### THE TASK
Could you give back every record below exactly, leaving out the pictures?

▶

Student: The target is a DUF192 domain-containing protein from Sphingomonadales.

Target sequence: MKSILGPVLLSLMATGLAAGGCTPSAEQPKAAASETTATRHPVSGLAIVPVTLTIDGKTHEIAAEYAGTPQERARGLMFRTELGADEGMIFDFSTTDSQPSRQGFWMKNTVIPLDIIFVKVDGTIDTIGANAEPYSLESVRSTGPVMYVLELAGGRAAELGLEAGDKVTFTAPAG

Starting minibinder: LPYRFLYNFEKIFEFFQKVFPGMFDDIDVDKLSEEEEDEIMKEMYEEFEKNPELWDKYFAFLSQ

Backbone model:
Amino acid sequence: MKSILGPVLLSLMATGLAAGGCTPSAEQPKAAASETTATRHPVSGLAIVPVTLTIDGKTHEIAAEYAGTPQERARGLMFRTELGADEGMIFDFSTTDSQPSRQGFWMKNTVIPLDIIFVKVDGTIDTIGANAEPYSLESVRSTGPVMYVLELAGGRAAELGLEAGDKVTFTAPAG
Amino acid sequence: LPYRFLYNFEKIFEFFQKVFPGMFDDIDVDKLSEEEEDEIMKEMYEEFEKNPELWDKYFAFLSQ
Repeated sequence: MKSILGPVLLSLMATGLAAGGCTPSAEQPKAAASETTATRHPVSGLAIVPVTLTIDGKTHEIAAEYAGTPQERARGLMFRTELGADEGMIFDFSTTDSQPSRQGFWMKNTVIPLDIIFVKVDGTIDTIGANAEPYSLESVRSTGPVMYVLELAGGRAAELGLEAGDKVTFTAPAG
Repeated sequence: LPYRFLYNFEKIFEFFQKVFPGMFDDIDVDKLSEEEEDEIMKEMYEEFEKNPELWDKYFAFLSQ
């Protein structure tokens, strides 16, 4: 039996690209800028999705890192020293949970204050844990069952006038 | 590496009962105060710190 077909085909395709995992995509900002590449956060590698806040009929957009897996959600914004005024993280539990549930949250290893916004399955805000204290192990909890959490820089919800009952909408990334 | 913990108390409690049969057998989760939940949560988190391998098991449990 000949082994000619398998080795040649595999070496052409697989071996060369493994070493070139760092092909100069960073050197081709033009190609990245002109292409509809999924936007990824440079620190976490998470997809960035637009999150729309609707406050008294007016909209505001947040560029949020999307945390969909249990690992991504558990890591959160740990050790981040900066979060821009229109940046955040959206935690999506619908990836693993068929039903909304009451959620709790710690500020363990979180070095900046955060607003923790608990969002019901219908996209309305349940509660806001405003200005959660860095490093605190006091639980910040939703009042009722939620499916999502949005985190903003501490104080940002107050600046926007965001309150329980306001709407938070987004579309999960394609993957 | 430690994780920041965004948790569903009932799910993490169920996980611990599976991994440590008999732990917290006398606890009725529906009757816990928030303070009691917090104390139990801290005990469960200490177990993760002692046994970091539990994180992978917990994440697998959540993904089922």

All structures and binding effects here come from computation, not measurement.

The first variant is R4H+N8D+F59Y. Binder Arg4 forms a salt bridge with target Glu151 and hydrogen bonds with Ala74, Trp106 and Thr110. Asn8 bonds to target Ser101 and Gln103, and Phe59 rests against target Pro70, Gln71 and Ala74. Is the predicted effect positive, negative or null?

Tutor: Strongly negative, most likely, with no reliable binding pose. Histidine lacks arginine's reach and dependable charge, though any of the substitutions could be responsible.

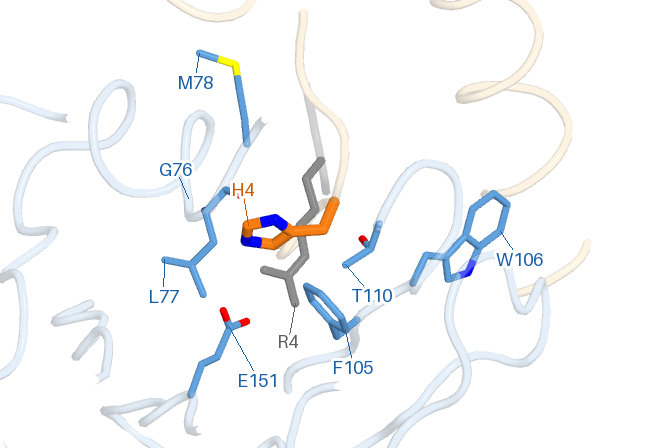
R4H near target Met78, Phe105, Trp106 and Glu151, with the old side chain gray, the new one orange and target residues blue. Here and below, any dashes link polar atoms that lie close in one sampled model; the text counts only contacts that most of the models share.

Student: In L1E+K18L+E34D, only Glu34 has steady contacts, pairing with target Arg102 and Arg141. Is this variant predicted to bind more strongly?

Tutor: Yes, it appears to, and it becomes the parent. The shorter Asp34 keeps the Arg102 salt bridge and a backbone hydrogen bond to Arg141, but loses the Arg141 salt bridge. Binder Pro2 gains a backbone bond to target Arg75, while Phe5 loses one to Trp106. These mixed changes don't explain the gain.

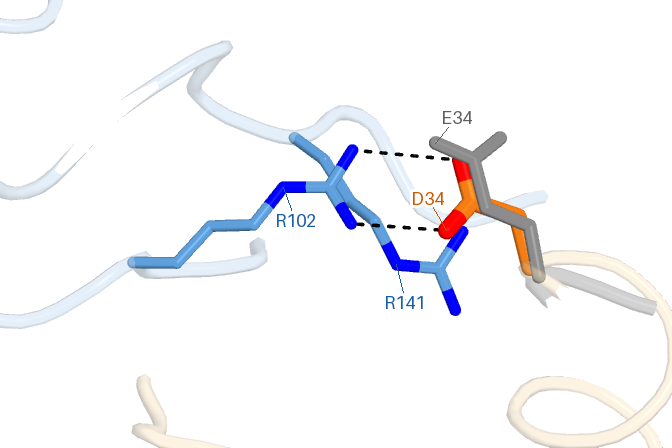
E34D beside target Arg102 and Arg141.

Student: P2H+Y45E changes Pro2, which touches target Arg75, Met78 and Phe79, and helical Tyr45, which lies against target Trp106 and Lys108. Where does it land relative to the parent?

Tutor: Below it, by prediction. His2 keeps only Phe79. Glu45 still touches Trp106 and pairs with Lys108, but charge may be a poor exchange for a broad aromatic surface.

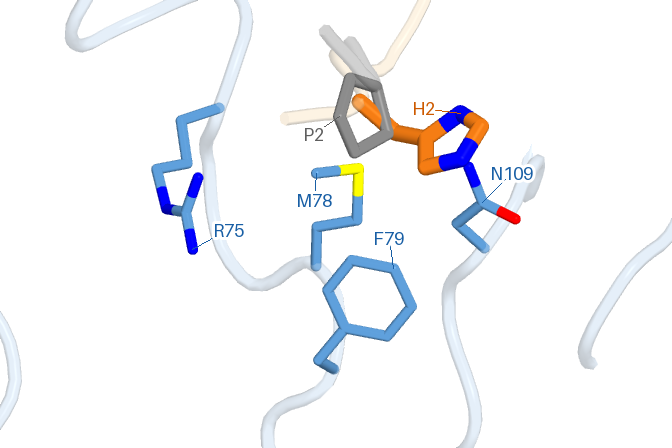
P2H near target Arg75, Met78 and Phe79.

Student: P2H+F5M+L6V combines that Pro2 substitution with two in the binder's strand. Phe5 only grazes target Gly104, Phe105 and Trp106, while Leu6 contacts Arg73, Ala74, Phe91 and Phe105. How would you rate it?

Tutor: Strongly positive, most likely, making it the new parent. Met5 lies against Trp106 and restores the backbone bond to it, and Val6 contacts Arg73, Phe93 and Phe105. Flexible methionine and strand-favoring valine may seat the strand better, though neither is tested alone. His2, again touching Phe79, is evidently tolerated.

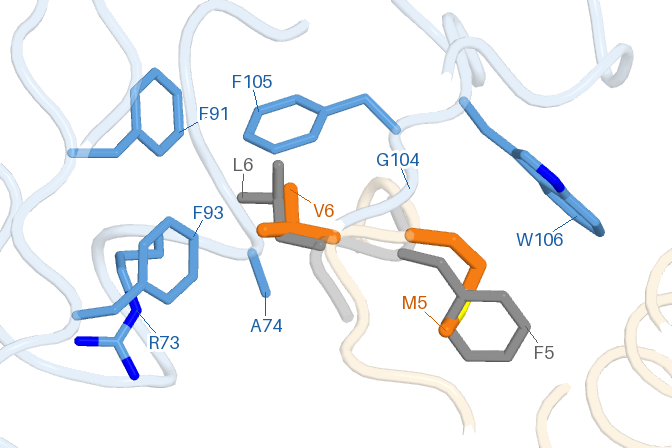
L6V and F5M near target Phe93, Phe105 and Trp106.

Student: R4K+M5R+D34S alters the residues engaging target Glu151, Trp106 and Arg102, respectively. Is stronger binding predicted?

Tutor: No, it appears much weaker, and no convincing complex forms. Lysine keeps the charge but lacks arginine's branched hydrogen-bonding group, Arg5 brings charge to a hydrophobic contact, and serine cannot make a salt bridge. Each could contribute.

◀

### SOLVED EXERCISE
Student: The target is a DUF192 domain-containing protein from Sphingomonadales.

Target sequence: MKSILGPVLLSLMATGLAAGGCTPSAEQPKAAASETTATRHPVSGLAIVPVTLTIDGKTHEIAAEYAGTPQERARGLMFRTELGADEGMIFDFSTTDSQPSRQGFWMKNTVIPLDIIFVKVDGTIDTIGANAEPYSLESVRSTGPVMYVLELAGGRAAELGLEAGDKVTFTAPAG

Starting minibinder: LPYRFLYNFEKIFEFFQKVFPGMFDDIDVDKLSEEEEDEIMKEMYEEFEKNPELWDKYFAFLSQ

Backbone model:
Amino acid sequence: MKSILGPVLLSLMATGLAAGGCTPSAEQPKAAASETTATRHPVSGLAIVPVTLTIDGKTHEIAAEYAGTPQERARGLMFRTELGADEGMIFDFSTTDSQPSRQGFWMKNTVIPLDIIFVKVDGTIDTIGANAEPYSLESVRSTGPVMYVLELAGGRAAELGLEAGDKVTFTAPAG
Amino acid sequence: LPYRFLYNFEKIFEFFQKVFPGMFDDIDVDKLSEEEEDEIMKEMYEEFEKNPELWDKYFAFLSQ
Repeated sequence: MKSILGPVLLSLMATGLAAGGCTPSAEQPKAAASETTATRHPVSGLAIVPVTLTIDGKTHEIAAEYAGTPQERARGLMFRTELGADEGMIFDFSTTDSQPSRQGFWMKNTVIPLDIIFVKVDGTIDTIGANAEPYSLESVRSTGPVMYVLELAGGRAAELGLEAGDKVTFTAPAG
Repeated sequence: LPYRFLYNFEKIFEFFQKVFPGMFDDIDVDKLSEEEEDEIMKEMYEEFEKNPELWDKYFAFLSQ
């Protein structure tokens, strides 16, 4: 039996690209800028999705890192020293949970204050844990069952006038 | 590496009962105060710190 077909085909395709995992995509900002590449956060590698806040009929957009897996959600914004005024993280539990549930949250290893916004399955805000204290192990909890959490820089919800009952909408990334 | 913990108390409690049969057998989760939940949560988190391998098991449990 000949082994000619398998080795040649595999070496052409697989071996060369493994070493070139760092092909100069960073050197081709033009190609990245002109292409509809999924936007990824440079620190976490998470997809960035637009999150729309609707406050008294007016909209505001947040560029949020999307945390969909249990690992991504558990890591959160740990050790981040900066979060821009229109940046955040959206935690999506619908990836693993068929039903909304009451959620709790710690500020363990979180070095900046955060607003923790608990969002019901219908996209309305349940509660806001405003200005959660860095490093605190006091639980910040939703009042009722939620499916999502949005985190903003501490104080940002107050600046926007965001309150329980306001709407938070987004579309999960394609993957 | 430690994780920041965004948790569903009932799910993490169920996980611990599976991994440590008999732990917290006398606890009725529906009757816990928030303070009691917090104390139990801290005990469960200490177990993760002692046994970091539990994180992978917990994440697998959540993904089922």

All structures and binding effects here come from computation, not measurement.

The first variant is R4H+N8D+F59Y. Binder Arg4 forms a salt bridge with target Glu151 and hydrogen bonds with Ala74, Trp106 and Thr110. Asn8 bonds to target Ser101 and Gln103, and Phe59 rests against target Pro70, Gln71 and Ala74. Is the predicted effect positive, negative or null?

Tutor: Strongly negative, most likely, with no reliable binding pose. Histidine lacks arginine's reach and dependable charge, though any of the substitutions could be responsible.

R4H near target Met78, Phe105, Trp106 and Glu151, with the old side chain gray, the new one orange and target residues blue. Here and below, any dashes link polar atoms that lie close in one sampled model; the text counts only contacts that most of the models share.

Student: In L1E+K18L+E34D, only Glu34 has steady contacts, pairing with target Arg102 and Arg141. Is this variant predicted to bind more strongly?

Tutor: Yes, it appears to, and it becomes the parent. The shorter Asp34 keeps the Arg102 salt bridge and a backbone hydrogen bond to Arg141, but loses the Arg141 salt bridge. Binder Pro2 gains a backbone bond to target Arg75, while Phe5 loses one to Trp106. These mixed changes don't explain the gain.

E34D beside target Arg102 and Arg141.

Student: P2H+Y45E changes Pro2, which touches target Arg75, Met78 and Phe79, and helical Tyr45, which lies against target Trp106 and Lys108. Where does it land relative to the parent?

Tutor: Below it, by prediction. His2 keeps only Phe79. Glu45 still touches Trp106 and pairs with Lys108, but charge may be a poor exchange for a broad aromatic surface.

P2H near target Arg75, Met78 and Phe79.

Student: P2H+F5M+L6V combines that Pro2 substitution with two in the binder's strand. Phe5 only grazes target Gly104, Phe105 and Trp106, while Leu6 contacts Arg73, Ala74, Phe91 and Phe105. How would you rate it?

Tutor: Strongly positive, most likely, making it the new parent. Met5 lies against Trp106 and restores the backbone bond to it, and Val6 contacts Arg73, Phe93 and Phe105. Flexible methionine and strand-favoring valine may seat the strand better, though neither is tested alone. His2, again touching Phe79, is evidently tolerated.

L6V and F5M near target Phe93, Phe105 and Trp106.

Student: R4K+M5R+D34S alters the residues engaging target Glu151, Trp106 and Arg102, respectively. Is stronger binding predicted?

Tutor: No, it appears much weaker, and no convincing complex forms. Lysine keeps the charge but lacks arginine's branched hydrogen-bonding group, Arg5 brings charge to a hydrophobic contact, and serine cannot make a salt bridge. Each could contribute.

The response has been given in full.